▶ Exercise: Until you reach the line containing "## Binder helices 1, 2 and 5 and their loops", reproduce each line of the listing exactly, please, and include that line as well.

________________

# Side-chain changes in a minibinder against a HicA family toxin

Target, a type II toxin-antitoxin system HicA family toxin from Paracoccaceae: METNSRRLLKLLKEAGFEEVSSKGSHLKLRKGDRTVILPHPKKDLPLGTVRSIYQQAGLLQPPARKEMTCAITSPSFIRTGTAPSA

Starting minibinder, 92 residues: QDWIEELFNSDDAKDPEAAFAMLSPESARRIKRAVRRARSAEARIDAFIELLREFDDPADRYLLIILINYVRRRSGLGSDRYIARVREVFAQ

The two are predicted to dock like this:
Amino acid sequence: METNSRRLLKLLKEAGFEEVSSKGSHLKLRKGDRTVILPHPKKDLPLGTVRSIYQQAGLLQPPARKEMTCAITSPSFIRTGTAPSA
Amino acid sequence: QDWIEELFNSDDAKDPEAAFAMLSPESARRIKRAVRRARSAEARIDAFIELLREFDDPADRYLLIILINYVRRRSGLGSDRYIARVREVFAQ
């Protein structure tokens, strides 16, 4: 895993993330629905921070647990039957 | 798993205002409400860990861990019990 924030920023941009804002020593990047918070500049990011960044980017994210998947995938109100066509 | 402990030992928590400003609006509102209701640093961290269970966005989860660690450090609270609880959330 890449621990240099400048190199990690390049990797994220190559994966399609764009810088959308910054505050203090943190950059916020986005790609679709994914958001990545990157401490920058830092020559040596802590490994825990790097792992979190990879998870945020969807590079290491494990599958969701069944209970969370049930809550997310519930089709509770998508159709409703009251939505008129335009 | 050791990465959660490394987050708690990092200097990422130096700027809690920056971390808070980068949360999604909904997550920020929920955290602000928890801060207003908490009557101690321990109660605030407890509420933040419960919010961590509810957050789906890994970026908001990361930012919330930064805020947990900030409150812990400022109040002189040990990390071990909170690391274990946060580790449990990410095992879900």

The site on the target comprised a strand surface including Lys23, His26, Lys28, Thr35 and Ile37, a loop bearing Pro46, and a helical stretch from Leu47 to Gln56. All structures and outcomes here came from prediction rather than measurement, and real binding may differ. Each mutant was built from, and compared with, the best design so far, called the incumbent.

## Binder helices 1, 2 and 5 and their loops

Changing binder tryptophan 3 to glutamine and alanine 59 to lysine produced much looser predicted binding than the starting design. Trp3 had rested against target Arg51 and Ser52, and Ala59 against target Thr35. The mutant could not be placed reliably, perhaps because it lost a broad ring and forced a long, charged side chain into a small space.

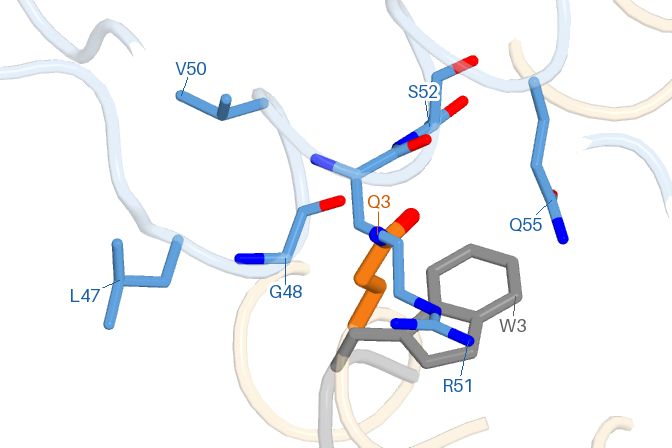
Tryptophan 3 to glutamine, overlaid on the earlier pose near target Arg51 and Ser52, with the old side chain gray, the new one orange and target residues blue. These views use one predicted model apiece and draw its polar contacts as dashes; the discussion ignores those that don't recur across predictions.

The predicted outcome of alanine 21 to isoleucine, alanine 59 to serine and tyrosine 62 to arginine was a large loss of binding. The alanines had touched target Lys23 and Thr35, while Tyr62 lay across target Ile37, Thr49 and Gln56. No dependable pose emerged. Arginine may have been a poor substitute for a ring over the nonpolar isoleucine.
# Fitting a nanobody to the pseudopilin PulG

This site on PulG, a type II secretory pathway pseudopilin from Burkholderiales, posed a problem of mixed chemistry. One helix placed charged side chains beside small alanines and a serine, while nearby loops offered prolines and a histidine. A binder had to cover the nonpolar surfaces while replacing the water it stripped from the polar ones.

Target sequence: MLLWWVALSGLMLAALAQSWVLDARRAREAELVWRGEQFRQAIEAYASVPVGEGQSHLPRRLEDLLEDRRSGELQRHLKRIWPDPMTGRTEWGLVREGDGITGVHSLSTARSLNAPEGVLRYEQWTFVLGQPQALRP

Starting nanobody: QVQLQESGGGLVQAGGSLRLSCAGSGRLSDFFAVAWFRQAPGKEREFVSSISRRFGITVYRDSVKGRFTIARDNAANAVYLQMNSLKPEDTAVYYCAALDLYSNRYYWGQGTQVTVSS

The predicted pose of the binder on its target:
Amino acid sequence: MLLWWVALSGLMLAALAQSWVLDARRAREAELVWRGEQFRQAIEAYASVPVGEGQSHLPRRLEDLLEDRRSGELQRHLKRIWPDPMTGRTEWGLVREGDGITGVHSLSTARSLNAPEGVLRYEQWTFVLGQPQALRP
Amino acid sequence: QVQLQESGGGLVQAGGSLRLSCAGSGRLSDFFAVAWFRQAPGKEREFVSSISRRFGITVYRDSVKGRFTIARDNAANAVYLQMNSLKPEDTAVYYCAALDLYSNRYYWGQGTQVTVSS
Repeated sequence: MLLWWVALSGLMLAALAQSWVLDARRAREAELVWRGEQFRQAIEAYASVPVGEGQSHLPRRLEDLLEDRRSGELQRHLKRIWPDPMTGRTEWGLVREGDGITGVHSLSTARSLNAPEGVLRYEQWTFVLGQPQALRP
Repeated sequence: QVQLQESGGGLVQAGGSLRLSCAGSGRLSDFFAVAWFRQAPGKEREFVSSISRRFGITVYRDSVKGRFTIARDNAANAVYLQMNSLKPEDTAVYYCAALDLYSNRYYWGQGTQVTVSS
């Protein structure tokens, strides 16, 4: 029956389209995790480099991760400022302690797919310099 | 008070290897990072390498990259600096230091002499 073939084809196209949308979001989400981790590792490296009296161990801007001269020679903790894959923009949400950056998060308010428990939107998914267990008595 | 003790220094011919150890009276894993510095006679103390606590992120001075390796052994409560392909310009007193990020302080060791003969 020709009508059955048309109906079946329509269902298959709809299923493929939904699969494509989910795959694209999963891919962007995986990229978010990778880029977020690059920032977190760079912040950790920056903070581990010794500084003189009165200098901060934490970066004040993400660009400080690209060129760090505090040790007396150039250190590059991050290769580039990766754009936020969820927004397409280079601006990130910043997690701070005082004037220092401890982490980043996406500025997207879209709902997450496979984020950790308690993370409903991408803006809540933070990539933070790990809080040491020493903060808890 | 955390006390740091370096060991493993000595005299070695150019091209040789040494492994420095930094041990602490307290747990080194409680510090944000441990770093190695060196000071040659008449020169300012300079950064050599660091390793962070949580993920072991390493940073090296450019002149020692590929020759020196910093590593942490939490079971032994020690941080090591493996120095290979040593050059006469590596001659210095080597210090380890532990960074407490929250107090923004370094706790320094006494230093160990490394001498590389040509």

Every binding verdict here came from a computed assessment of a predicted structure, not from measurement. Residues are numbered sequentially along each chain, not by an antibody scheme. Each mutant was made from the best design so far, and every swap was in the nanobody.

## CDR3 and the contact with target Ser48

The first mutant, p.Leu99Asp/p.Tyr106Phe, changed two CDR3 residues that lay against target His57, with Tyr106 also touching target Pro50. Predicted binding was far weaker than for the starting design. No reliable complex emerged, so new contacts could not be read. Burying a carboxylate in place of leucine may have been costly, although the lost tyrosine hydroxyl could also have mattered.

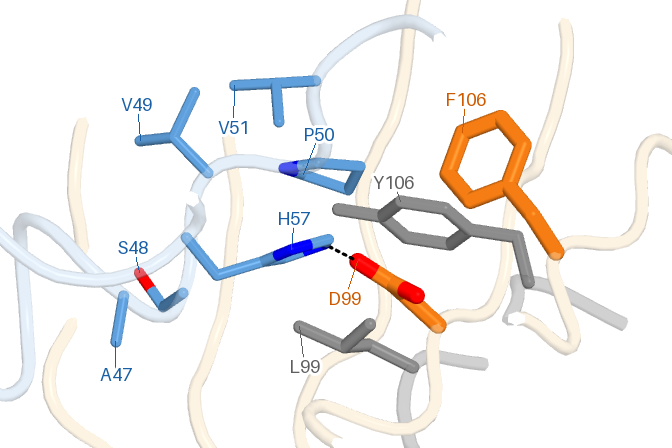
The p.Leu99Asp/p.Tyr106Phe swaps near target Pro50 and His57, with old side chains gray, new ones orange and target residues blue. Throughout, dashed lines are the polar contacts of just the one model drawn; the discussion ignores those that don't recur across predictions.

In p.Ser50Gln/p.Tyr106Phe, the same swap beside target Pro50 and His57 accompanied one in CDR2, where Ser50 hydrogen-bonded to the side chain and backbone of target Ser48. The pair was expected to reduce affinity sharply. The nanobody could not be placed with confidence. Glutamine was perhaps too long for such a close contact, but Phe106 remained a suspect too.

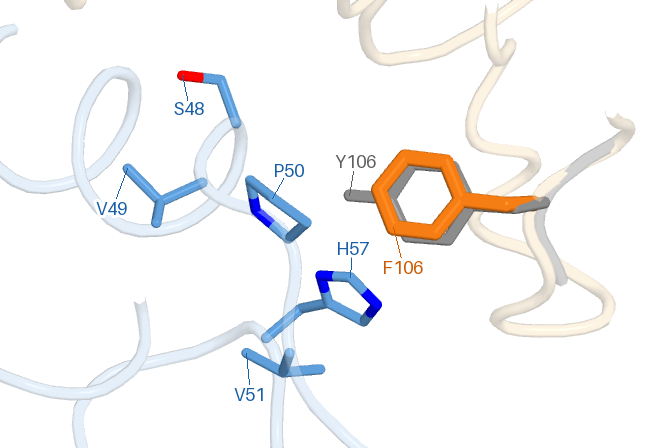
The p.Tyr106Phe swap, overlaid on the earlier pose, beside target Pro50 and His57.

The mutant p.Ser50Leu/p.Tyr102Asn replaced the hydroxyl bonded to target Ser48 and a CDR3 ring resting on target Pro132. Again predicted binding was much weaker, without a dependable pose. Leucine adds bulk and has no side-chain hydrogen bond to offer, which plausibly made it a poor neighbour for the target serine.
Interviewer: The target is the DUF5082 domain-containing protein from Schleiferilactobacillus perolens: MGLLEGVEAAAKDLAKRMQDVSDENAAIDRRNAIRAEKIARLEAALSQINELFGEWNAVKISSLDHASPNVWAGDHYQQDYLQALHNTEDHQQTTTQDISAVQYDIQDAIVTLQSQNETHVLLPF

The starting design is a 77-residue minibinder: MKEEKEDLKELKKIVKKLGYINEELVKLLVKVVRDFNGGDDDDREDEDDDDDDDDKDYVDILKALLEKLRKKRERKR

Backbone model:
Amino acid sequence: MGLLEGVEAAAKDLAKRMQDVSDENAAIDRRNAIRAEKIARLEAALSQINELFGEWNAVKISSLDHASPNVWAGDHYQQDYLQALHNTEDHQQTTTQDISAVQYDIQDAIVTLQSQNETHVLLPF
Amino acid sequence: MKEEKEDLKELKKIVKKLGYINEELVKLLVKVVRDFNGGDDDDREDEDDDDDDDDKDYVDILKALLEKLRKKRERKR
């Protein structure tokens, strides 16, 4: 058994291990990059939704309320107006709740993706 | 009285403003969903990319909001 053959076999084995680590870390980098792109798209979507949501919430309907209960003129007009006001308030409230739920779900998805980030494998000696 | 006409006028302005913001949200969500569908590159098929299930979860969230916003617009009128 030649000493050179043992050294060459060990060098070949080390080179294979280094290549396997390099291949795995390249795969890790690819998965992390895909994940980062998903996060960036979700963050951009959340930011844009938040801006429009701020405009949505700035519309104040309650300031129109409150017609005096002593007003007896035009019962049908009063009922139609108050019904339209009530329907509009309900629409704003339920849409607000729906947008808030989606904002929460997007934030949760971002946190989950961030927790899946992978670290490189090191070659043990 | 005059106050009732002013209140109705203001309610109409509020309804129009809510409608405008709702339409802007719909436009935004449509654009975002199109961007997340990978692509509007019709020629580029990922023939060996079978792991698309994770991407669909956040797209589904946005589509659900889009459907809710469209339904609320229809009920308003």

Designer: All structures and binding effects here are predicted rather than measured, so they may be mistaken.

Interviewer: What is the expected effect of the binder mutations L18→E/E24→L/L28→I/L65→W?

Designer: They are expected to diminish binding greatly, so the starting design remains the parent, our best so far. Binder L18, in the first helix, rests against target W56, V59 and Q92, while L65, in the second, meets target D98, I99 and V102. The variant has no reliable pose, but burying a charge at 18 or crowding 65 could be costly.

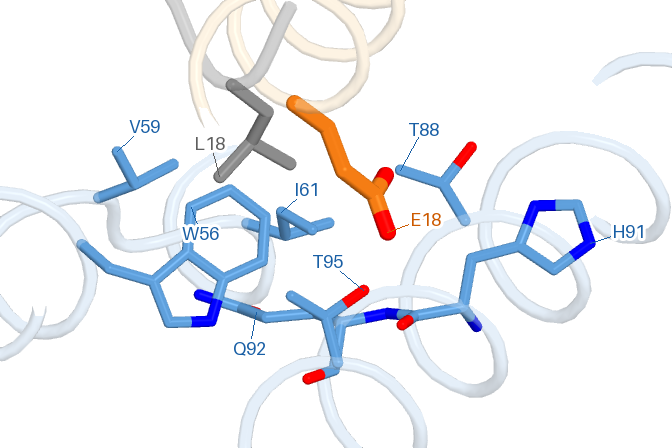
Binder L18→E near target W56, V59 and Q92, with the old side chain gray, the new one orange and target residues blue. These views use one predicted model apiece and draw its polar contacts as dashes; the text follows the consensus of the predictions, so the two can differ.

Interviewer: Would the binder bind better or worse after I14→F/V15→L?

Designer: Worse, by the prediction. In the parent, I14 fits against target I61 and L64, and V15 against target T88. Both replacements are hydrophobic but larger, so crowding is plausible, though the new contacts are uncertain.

________________

▶ Response area:
# Side-chain changes in a minibinder against a HicA family toxin

Target, a type II toxin-antitoxin system HicA family toxin from Paracoccaceae: METNSRRLLKLLKEAGFEEVSSKGSHLKLRKGDRTVILPHPKKDLPLGTVRSIYQQAGLLQPPARKEMTCAITSPSFIRTGTAPSA

Starting minibinder, 92 residues: QDWIEELFNSDDAKDPEAAFAMLSPESARRIKRAVRRARSAEARIDAFIELLREFDDPADRYLLIILINYVRRRSGLGSDRYIARVREVFAQ

The two are predicted to dock like this:
Amino acid sequence: METNSRRLLKLLKEAGFEEVSSKGSHLKLRKGDRTVILPHPKKDLPLGTVRSIYQQAGLLQPPARKEMTCAITSPSFIRTGTAPSA
Amino acid sequence: QDWIEELFNSDDAKDPEAAFAMLSPESARRIKRAVRRARSAEARIDAFIELLREFDDPADRYLLIILINYVRRRSGLGSDRYIARVREVFAQ
């Protein structure tokens, strides 16, 4: 895993993330629905921070647990039957 | 798993205002409400860990861990019990 924030920023941009804002020593990047918070500049990011960044980017994210998947995938109100066509 | 402990030992928590400003609006509102209701640093961290269970966005989860660690450090609270609880959330 890449621990240099400048190199990690390049990797994220190559994966399609764009810088959308910054505050203090943190950059916020986005790609679709994914958001990545990157401490920058830092020559040596802590490994825990790097792992979190990879998870945020969807590079290491494990599958969701069944209970969370049930809550997310519930089709509770998508159709409703009251939505008129335009 | 050791990465959660490394987050708690990092200097990422130096700027809690920056971390808070980068949360999604909904997550920020929920955290602000928890801060207003908490009557101690321990109660605030407890509420933040419960919010961590509810957050789906890994970026908001990361930012919330930064805020947990900030409150812990400022109040002189040990990390071990909170690391274990946060580790449990990410095992879900």

The site on the target comprised a strand surface including Lys23, His26, Lys28, Thr35 and Ile37, a loop bearing Pro46, and a helical stretch from Leu47 to Gln56. All structures and outcomes here came from prediction rather than measurement, and real binding may differ. Each mutant was built from, and compared with, the best design so far, called the incumbent.

## Binder helices 1, 2 and 5 and their loops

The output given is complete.